Task brief —
Among the lines of the records, find all that carry the word "much" and copy them.

Extracted records:
☆ ☆ ☆ ☆
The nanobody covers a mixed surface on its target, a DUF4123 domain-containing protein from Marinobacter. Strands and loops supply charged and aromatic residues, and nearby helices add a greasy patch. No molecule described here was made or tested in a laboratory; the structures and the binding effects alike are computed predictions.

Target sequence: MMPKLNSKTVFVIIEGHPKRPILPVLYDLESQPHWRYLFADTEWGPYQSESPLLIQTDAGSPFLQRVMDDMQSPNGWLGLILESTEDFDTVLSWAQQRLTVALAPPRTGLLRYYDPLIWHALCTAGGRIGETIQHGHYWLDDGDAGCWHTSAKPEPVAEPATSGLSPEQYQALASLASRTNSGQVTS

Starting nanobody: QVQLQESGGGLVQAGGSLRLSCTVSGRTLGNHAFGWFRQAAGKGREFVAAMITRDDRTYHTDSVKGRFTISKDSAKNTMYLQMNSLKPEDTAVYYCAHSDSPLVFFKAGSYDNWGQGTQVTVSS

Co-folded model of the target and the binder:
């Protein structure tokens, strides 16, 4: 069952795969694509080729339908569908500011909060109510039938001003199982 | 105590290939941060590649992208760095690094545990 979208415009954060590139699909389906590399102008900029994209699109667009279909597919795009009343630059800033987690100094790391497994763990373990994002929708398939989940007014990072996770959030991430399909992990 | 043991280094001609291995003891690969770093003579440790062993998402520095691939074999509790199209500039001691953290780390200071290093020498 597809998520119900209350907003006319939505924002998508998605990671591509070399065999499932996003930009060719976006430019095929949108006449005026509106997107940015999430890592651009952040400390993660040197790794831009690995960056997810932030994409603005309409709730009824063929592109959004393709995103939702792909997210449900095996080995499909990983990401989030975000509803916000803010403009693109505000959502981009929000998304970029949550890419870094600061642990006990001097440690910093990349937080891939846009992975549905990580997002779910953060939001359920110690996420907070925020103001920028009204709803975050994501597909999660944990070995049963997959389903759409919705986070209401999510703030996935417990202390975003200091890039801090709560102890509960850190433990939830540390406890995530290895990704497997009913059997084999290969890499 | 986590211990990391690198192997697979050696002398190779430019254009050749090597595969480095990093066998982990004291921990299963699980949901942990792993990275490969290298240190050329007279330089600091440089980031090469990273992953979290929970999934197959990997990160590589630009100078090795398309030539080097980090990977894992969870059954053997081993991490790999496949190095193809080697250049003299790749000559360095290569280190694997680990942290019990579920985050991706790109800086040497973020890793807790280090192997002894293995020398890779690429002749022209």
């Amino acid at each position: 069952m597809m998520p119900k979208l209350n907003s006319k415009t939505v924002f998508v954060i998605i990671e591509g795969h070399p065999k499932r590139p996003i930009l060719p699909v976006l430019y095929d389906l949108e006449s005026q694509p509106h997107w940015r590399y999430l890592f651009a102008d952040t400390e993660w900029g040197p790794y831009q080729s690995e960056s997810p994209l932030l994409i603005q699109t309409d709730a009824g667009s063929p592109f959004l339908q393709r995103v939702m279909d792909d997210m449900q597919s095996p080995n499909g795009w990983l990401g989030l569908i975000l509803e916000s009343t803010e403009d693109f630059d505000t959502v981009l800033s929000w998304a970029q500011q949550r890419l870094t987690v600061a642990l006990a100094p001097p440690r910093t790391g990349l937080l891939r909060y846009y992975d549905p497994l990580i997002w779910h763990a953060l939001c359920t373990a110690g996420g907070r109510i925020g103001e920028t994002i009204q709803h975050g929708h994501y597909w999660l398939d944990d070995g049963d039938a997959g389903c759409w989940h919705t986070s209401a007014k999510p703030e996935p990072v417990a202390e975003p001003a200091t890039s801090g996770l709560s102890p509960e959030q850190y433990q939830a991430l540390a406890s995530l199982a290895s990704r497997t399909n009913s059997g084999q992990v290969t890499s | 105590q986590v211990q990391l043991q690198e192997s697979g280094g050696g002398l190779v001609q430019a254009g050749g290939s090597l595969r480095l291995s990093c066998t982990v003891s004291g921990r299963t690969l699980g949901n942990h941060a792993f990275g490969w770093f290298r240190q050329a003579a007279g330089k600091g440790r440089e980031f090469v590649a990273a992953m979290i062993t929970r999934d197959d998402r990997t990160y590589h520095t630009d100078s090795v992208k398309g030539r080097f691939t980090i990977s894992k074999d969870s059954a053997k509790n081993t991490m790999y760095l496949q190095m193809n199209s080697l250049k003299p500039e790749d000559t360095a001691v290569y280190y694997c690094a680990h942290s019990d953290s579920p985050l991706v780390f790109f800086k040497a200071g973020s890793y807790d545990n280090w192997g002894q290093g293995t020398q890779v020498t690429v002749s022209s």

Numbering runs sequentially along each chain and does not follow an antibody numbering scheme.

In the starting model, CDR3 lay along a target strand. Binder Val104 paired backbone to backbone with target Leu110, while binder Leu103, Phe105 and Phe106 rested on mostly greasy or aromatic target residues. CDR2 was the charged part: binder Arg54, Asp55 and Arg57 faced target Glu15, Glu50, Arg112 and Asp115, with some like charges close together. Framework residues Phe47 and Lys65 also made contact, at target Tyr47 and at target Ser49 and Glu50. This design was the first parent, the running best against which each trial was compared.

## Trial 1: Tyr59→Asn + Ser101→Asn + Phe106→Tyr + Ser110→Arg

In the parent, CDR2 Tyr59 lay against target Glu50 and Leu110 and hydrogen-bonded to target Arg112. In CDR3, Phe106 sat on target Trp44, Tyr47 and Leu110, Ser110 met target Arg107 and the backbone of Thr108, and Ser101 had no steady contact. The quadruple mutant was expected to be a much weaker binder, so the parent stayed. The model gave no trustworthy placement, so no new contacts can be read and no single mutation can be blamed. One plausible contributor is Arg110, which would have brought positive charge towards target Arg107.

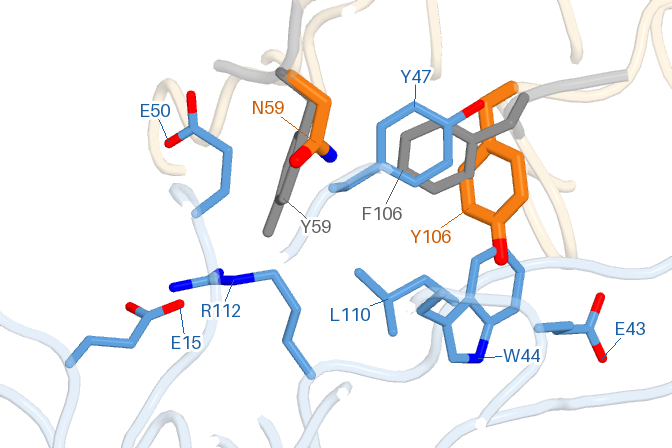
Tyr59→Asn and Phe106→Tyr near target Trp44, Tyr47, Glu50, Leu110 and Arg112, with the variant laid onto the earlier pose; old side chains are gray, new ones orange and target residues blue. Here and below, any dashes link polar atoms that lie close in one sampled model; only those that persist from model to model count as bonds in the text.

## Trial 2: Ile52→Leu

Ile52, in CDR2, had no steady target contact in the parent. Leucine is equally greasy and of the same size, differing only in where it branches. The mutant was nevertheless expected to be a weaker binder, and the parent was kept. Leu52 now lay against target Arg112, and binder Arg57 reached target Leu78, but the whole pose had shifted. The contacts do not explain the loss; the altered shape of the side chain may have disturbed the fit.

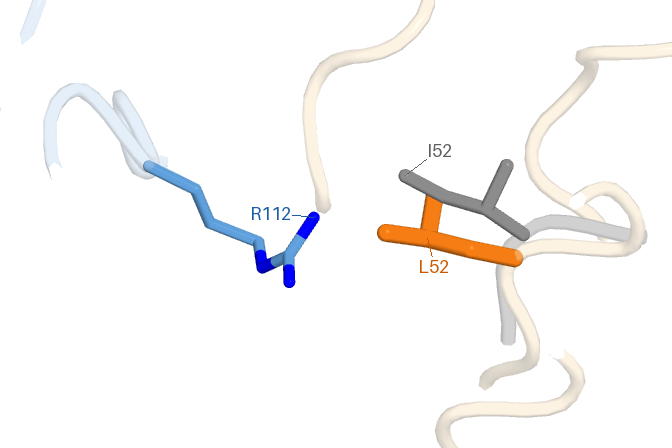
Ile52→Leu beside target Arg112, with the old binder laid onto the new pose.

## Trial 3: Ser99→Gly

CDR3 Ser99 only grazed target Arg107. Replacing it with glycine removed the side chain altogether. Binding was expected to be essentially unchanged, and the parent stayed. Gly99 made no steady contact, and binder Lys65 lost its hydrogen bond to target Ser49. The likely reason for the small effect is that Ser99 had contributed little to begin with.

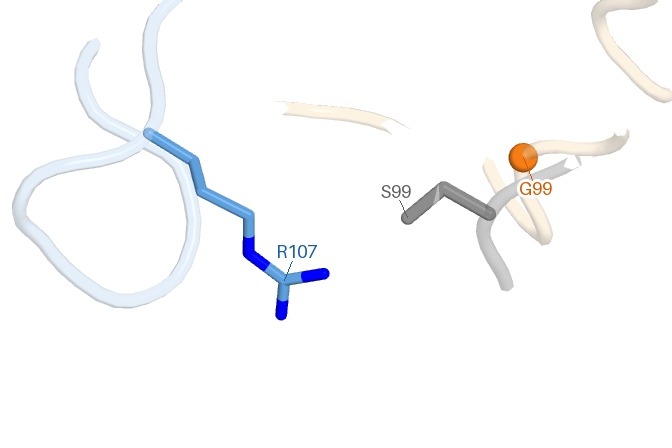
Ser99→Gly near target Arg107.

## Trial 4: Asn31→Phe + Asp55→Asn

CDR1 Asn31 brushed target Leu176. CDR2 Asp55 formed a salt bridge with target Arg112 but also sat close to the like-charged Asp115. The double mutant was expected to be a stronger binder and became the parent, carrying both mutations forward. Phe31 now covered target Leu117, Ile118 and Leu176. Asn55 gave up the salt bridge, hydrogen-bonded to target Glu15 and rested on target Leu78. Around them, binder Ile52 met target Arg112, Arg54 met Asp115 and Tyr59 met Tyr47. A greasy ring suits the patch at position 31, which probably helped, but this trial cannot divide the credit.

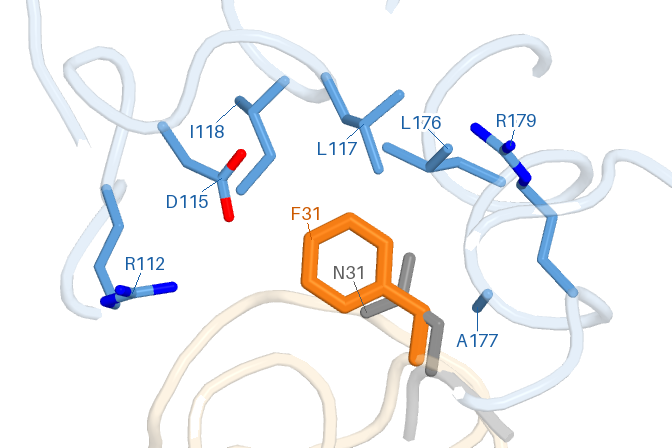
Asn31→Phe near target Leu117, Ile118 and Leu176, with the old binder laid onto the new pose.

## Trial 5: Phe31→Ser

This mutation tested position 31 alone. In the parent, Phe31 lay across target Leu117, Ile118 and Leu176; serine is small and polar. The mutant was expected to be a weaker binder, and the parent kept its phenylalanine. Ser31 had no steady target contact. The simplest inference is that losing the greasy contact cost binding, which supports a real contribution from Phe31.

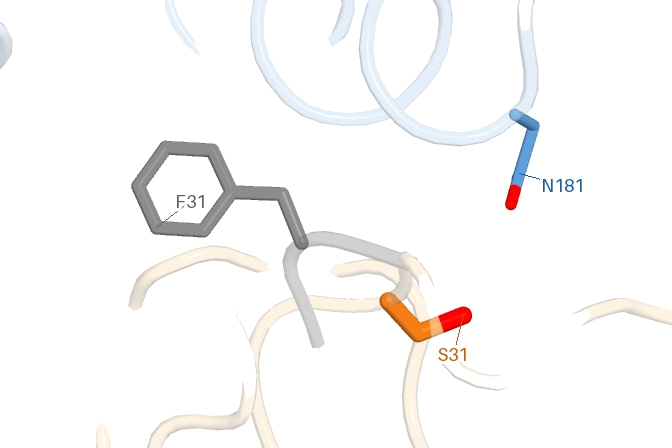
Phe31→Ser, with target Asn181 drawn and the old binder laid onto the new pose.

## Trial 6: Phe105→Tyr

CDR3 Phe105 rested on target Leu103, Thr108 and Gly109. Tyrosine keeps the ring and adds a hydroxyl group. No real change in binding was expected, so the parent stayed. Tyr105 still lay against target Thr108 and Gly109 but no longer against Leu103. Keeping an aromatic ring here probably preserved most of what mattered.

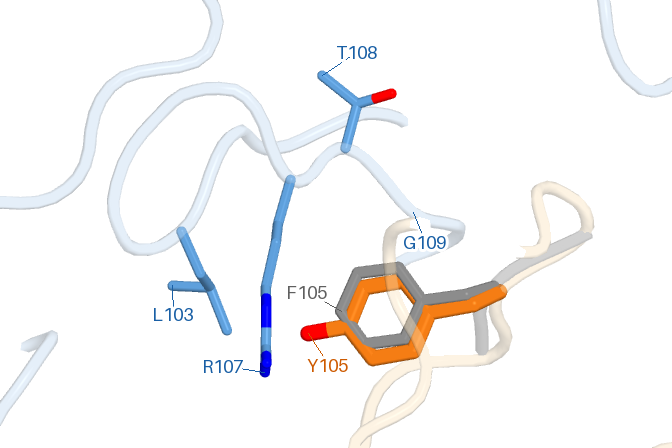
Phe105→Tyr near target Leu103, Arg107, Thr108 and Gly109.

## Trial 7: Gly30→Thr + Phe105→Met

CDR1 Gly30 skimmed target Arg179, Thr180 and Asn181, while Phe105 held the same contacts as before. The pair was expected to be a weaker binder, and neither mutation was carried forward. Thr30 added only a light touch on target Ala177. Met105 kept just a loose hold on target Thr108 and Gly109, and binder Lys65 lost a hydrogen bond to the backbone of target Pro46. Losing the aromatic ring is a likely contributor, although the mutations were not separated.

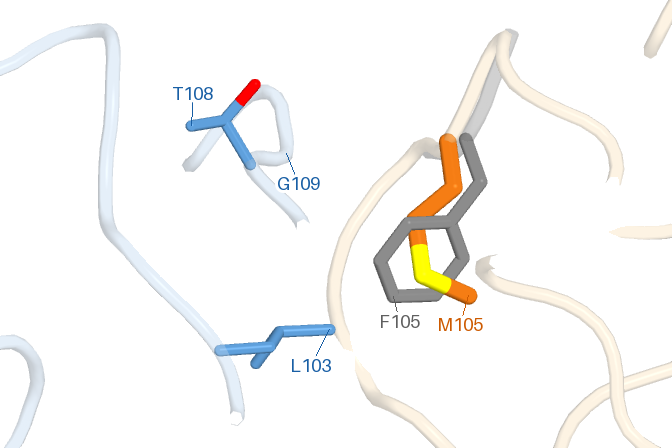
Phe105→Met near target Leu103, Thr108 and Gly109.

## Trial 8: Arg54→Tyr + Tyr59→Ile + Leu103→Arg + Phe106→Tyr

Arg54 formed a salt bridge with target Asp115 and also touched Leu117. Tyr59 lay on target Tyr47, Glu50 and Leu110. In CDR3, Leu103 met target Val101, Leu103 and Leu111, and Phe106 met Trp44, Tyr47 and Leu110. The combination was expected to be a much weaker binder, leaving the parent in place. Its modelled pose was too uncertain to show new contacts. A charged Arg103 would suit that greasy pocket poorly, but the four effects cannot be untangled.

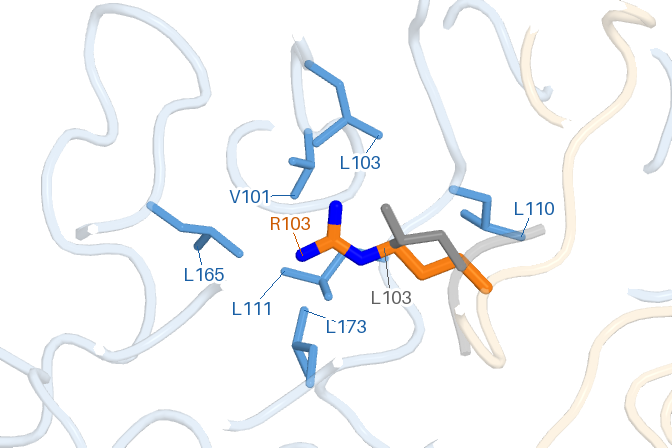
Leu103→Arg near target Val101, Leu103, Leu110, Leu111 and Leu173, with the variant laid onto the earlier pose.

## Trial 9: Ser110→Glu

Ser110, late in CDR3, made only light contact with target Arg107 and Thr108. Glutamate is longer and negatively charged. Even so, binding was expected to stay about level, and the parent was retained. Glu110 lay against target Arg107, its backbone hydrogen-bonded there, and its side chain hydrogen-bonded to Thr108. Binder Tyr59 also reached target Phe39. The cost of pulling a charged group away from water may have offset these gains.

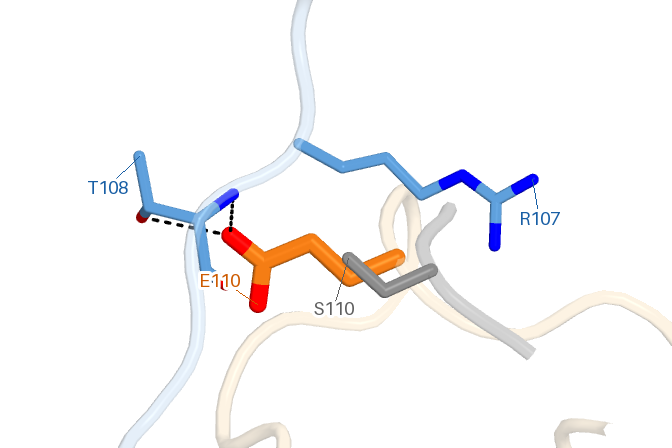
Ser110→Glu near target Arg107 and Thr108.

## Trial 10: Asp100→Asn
☆ ☆ ☆ ☆
Expected answer —
In the parent, CDR2 Tyr59 lay against target Glu50 and Leu110 and hydrogen-bonded to target Arg112. In CDR3, Phe106 sat on target Trp44, Tyr47 and Leu110, Ser110 met target Arg107 and the backbone of Thr108, and Ser101 had no steady contact. The quadruple mutant was expected to be a much weaker binder, so the parent stayed. The model gave no trustworthy placement, so no new contacts can be read and no single mutation can be blamed. One plausible contributor is Arg110, which would have brought positive charge towards target Arg107.
Arg54 formed a salt bridge with target Asp115 and also touched Leu117. Tyr59 lay on target Tyr47, Glu50 and Leu110. In CDR3, Leu103 met target Val101, Leu103 and Leu111, and Phe106 met Trp44, Tyr47 and Leu110. The combination was expected to be a much weaker binder, leaving the parent in place. Its modelled pose was too uncertain to show new contacts. A charged Arg103 would suit that greasy pocket poorly, but the four effects cannot be untangled.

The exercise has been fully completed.